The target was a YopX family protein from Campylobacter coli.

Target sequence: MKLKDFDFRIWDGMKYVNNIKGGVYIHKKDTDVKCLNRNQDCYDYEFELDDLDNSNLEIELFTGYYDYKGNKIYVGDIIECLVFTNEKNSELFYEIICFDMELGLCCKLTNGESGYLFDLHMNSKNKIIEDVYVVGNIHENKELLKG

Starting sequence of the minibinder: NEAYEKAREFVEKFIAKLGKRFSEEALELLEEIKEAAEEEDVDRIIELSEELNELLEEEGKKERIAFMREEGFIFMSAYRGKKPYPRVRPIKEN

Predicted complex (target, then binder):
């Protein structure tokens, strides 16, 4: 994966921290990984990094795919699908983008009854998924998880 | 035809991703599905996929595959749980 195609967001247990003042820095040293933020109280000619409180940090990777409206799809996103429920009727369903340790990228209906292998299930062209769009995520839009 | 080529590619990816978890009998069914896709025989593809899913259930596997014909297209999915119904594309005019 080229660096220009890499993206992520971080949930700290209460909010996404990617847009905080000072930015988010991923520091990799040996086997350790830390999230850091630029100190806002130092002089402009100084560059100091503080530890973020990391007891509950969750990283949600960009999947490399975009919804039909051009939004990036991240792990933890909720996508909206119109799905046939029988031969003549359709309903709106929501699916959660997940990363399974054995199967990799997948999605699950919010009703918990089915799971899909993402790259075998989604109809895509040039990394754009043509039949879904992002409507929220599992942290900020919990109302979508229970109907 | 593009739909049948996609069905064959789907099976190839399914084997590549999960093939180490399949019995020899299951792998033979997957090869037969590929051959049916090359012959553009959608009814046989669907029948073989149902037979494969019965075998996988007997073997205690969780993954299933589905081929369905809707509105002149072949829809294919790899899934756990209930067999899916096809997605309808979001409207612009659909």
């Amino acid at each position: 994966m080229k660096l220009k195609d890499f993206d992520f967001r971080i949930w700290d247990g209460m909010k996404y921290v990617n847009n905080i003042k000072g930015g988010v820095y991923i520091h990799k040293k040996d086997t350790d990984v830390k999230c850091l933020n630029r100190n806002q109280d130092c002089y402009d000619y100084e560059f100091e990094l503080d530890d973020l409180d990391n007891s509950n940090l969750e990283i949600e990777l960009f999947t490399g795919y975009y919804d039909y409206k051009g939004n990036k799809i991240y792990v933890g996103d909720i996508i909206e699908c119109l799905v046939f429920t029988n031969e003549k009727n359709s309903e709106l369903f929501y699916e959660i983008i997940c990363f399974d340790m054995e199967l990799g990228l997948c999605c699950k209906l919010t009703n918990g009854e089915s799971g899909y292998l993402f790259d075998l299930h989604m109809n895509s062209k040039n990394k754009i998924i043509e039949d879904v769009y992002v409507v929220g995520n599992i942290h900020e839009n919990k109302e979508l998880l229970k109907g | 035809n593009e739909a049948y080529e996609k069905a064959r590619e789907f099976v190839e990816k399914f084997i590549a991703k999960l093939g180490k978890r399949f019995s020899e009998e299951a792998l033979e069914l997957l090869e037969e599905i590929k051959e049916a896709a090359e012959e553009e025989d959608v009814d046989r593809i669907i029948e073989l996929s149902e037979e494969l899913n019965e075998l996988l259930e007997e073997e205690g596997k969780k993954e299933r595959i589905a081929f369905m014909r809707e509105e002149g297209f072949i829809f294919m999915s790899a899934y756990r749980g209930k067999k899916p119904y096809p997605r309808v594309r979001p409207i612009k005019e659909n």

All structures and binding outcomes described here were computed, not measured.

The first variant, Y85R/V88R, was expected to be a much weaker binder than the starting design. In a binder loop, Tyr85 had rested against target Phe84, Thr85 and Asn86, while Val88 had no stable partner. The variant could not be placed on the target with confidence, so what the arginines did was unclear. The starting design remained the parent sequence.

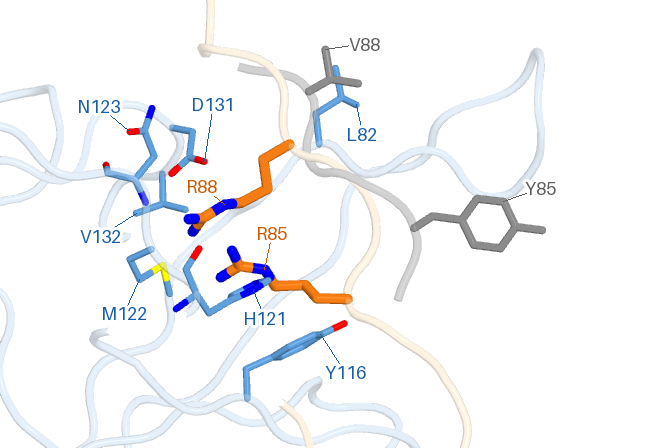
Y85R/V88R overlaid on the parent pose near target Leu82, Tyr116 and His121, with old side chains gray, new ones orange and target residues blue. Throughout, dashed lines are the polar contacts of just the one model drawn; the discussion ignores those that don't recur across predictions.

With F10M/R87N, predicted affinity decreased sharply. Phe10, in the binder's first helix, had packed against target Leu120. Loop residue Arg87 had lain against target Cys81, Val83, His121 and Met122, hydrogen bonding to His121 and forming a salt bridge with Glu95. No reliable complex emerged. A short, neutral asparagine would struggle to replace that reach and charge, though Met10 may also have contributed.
☆ ☆ ☆ ☆ ☆
▶ **Activity**:
Restate, word for word and with nothing added, the lines from the first line of the listing through the one where "Predicted complex (target, then" stands.

▶ **Solution to this task**:
The target was a YopX family protein from Campylobacter coli.

Target sequence: MKLKDFDFRIWDGMKYVNNIKGGVYIHKKDTDVKCLNRNQDCYDYEFELDDLDNSNLEIELFTGYYDYKGNKIYVGDIIECLVFTNEKNSELFYEIICFDMELGLCCKLTNGESGYLFDLHMNSKNKIIEDVYVVGNIHENKELLKG

Starting sequence of the minibinder: NEAYEKAREFVEKFIAKLGKRFSEEALELLEEIKEAAEEEDVDRIIELSEELNELLEEEGKKERIAFMREEGFIFMSAYRGKKPYPRVRPIKEN

Predicted complex (target, then binder):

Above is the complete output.